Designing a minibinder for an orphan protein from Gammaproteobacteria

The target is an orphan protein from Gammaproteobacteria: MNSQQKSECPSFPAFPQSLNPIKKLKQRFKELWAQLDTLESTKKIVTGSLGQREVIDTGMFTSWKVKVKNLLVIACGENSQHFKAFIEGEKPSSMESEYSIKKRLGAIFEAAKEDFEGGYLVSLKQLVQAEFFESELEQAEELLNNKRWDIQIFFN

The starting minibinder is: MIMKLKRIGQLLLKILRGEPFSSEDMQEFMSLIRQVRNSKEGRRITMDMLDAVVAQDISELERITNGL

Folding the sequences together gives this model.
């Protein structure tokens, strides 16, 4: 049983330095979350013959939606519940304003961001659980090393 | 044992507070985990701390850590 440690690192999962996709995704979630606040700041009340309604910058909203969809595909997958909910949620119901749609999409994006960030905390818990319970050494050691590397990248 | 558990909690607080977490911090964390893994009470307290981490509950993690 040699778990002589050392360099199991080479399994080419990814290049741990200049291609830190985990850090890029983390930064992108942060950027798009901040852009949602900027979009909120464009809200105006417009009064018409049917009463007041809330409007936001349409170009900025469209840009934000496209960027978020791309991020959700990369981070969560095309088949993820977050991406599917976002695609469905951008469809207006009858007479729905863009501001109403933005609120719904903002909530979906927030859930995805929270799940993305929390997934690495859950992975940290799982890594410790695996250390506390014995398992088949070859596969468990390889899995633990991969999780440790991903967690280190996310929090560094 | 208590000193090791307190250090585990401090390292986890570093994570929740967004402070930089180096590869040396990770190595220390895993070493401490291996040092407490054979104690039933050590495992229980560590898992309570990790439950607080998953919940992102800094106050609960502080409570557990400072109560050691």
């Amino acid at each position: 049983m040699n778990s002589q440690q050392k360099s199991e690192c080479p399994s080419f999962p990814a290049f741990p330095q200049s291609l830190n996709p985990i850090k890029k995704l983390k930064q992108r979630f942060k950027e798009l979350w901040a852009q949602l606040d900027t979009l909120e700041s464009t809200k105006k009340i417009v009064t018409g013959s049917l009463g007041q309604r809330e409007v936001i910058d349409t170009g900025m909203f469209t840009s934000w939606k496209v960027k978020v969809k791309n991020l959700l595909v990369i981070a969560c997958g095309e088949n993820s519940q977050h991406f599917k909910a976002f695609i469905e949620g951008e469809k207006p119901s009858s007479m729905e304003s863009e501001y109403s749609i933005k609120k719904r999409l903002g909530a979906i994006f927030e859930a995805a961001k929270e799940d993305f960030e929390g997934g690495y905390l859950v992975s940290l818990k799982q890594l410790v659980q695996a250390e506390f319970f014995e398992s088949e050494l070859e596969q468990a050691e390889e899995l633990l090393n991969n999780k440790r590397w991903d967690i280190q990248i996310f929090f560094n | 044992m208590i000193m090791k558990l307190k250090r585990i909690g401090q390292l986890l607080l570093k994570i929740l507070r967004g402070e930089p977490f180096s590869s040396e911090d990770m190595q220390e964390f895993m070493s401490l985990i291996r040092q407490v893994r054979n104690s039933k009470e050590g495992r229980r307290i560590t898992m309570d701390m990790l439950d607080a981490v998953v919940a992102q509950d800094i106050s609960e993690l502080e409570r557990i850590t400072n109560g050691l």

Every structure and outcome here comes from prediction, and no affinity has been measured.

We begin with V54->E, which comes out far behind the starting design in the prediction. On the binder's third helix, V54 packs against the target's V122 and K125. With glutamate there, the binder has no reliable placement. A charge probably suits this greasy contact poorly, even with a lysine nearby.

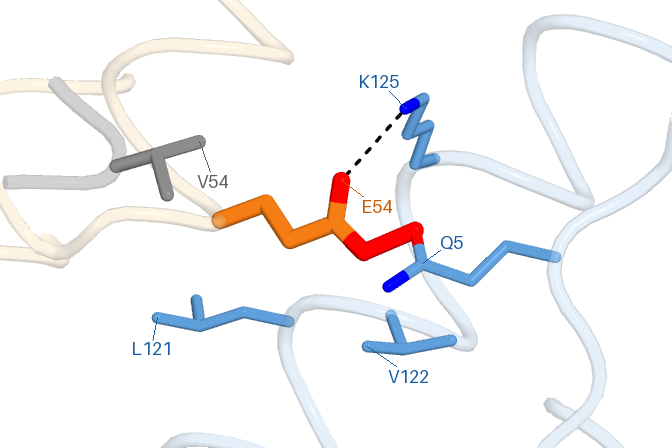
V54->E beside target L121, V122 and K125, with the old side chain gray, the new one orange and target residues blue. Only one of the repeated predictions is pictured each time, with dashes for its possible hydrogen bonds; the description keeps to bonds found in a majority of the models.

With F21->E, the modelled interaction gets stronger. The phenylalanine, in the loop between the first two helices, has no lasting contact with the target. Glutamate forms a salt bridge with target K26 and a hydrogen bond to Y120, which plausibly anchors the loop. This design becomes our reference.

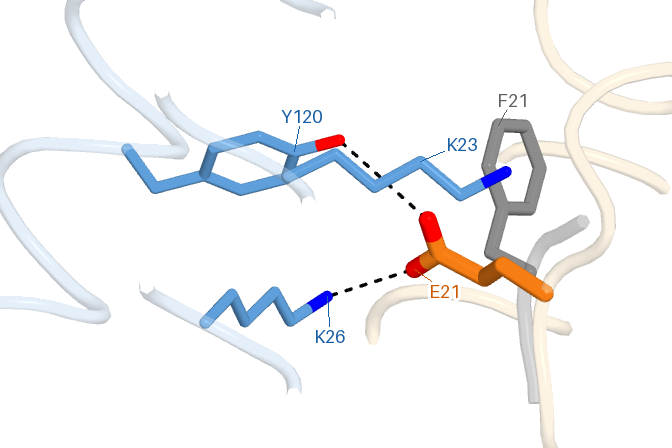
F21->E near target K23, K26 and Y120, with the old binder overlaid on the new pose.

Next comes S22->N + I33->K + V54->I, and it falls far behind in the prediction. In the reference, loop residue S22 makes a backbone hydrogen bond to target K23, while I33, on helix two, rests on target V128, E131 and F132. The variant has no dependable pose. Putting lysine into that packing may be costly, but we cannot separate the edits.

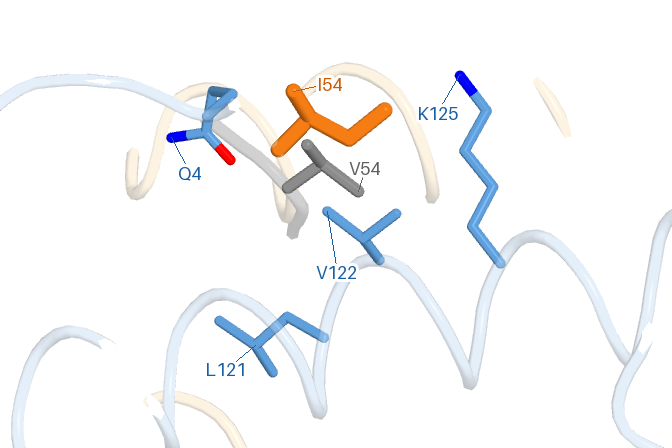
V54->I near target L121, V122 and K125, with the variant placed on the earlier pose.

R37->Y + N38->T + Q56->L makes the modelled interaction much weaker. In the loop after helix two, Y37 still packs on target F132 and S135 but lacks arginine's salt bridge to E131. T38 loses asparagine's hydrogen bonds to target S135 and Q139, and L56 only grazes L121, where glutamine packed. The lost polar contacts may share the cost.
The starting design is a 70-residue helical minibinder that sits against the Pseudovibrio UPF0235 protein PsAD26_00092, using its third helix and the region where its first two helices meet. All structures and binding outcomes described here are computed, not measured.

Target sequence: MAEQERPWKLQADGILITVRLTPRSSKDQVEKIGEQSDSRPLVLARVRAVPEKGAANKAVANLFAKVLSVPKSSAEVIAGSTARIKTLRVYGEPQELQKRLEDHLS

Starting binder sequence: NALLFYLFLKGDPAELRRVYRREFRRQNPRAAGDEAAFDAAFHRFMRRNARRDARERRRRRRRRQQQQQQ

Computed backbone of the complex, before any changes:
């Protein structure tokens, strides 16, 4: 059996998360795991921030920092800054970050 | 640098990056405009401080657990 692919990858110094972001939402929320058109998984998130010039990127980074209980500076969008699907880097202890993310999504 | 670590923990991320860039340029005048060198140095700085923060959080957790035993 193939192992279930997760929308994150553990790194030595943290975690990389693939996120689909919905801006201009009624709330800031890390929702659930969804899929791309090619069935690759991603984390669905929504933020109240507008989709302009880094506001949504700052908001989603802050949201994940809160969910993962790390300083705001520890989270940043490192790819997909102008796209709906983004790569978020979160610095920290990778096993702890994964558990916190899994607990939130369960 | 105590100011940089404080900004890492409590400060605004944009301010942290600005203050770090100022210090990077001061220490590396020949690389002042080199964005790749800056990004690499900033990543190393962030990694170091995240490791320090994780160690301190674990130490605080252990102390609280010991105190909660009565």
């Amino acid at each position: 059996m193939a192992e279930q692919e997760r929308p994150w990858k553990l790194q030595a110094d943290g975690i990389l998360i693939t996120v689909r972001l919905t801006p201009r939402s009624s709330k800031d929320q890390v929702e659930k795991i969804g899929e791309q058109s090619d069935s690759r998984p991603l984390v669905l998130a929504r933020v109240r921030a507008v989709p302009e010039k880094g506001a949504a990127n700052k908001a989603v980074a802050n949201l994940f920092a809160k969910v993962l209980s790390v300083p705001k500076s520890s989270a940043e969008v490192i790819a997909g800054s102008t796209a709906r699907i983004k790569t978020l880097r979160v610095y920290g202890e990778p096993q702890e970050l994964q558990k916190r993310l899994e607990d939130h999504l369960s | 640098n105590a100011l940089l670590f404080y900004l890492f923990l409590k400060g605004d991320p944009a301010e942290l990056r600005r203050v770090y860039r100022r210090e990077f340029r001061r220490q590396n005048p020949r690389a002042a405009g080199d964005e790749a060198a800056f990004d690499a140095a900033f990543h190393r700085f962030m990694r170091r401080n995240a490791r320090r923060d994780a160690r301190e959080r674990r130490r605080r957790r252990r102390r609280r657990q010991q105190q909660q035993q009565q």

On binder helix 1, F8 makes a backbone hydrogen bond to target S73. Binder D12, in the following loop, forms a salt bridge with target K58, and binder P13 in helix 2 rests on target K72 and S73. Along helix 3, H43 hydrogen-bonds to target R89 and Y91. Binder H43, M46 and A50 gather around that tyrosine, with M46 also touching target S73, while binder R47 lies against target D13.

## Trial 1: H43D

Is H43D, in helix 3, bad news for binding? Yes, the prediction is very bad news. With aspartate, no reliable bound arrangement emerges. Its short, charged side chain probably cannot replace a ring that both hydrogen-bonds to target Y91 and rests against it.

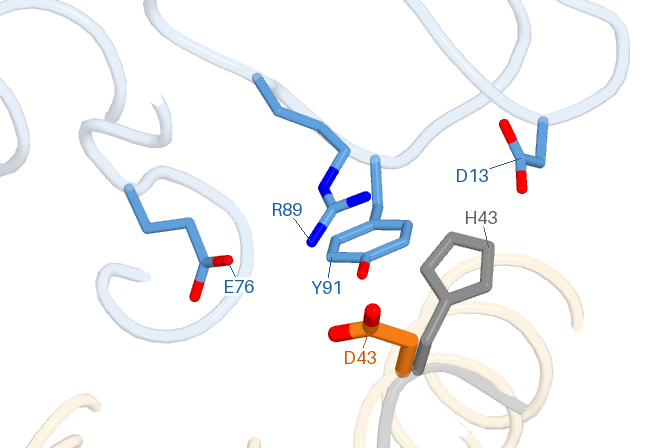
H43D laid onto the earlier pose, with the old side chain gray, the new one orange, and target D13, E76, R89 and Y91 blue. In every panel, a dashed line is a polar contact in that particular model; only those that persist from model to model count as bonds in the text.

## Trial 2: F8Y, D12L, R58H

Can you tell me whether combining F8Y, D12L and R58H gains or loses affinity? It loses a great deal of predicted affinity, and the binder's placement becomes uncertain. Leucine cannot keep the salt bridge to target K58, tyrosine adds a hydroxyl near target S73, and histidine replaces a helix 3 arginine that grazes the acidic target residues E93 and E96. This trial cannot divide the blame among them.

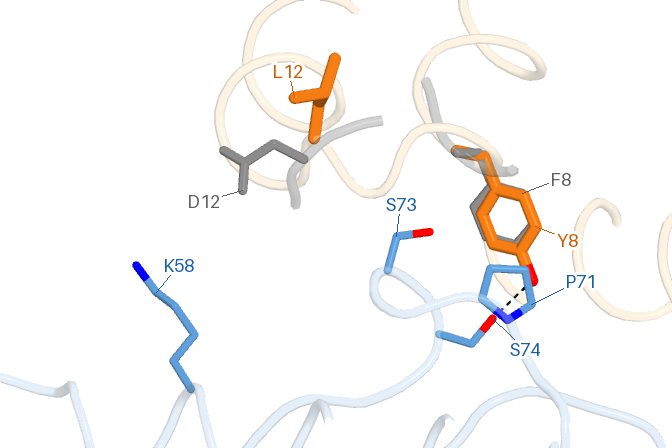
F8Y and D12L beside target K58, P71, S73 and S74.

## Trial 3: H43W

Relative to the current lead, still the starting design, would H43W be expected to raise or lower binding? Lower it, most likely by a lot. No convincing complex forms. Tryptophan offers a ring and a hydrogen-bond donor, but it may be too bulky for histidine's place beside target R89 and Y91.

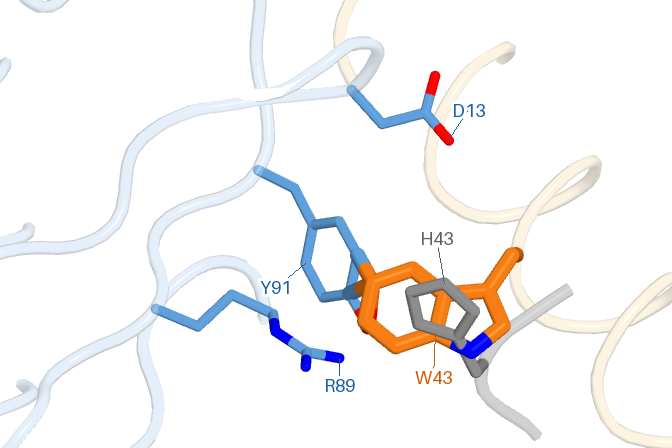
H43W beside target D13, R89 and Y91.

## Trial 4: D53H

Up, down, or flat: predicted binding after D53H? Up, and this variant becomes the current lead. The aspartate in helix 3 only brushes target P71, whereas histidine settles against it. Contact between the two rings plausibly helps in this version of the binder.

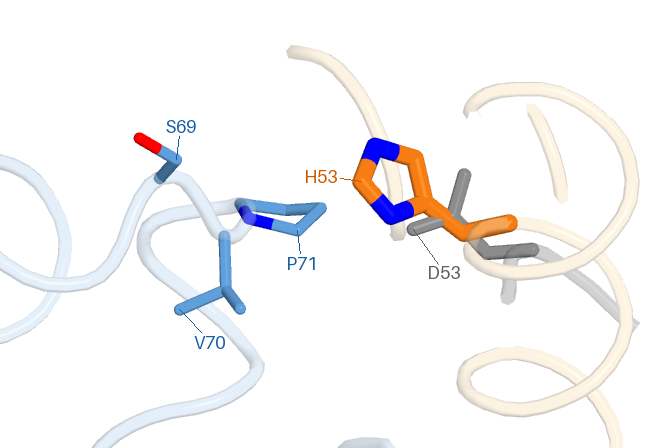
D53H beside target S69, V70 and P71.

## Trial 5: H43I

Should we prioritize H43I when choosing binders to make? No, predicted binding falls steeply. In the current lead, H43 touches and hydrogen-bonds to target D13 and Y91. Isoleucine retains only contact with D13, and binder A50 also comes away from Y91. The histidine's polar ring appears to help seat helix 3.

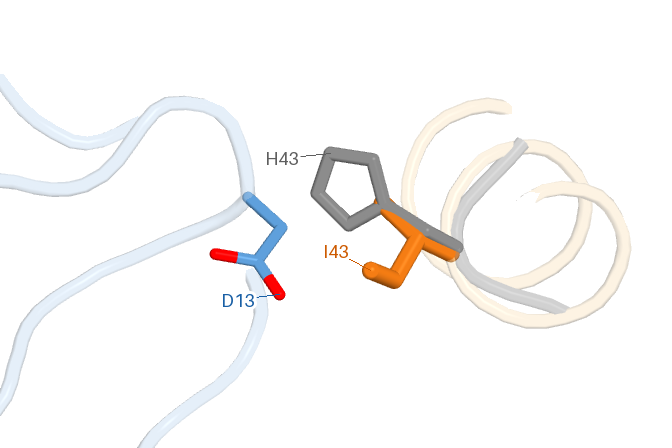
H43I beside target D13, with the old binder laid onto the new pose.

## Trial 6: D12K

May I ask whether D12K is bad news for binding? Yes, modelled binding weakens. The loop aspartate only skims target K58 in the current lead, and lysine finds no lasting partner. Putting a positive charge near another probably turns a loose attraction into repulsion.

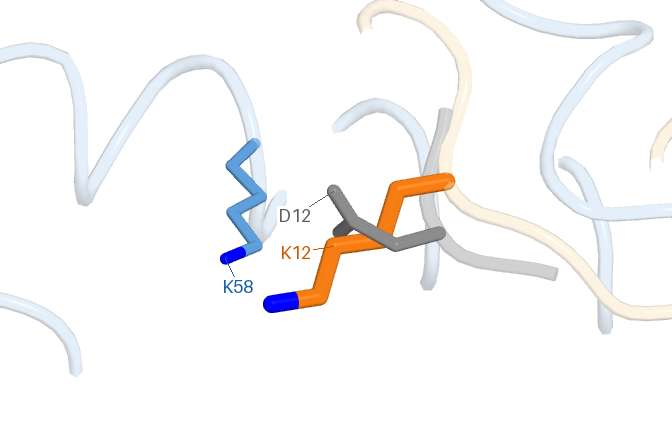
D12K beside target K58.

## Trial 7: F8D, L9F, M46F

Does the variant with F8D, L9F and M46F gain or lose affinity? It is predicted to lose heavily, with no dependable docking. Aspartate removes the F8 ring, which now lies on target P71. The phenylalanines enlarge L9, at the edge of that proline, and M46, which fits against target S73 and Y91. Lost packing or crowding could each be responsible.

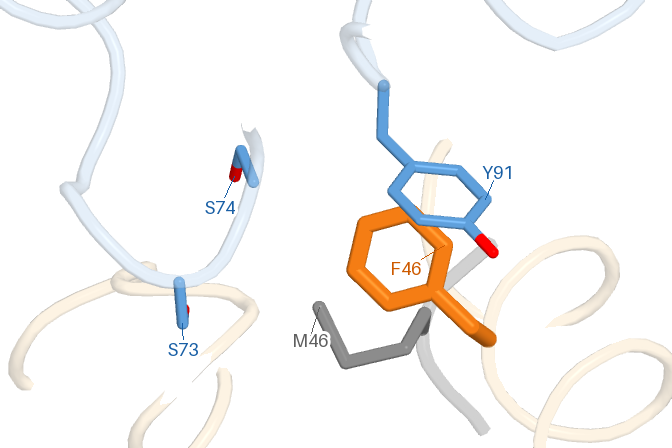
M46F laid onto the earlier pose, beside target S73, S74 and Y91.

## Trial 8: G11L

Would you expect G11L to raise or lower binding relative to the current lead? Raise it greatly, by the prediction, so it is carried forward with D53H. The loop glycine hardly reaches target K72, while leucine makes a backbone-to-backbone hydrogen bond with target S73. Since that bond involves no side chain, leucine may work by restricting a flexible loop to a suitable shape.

------------------------------------

(Problem details): Only the lines from the one containing "M46F laid onto" through the end of the listing should be copied, and they should be copied exactly.

(Task response):
M46F laid onto the earlier pose, beside target S73, S74 and Y91.

## Trial 8: G11L

Would you expect G11L to raise or lower binding relative to the current lead? Raise it greatly, by the prediction, so it is carried forward with D53H. The loop glycine hardly reaches target K72, while leucine makes a backbone-to-backbone hydrogen bond with target S73. Since that bond involves no side chain, leucine may work by restricting a flexible loop to a suitable shape.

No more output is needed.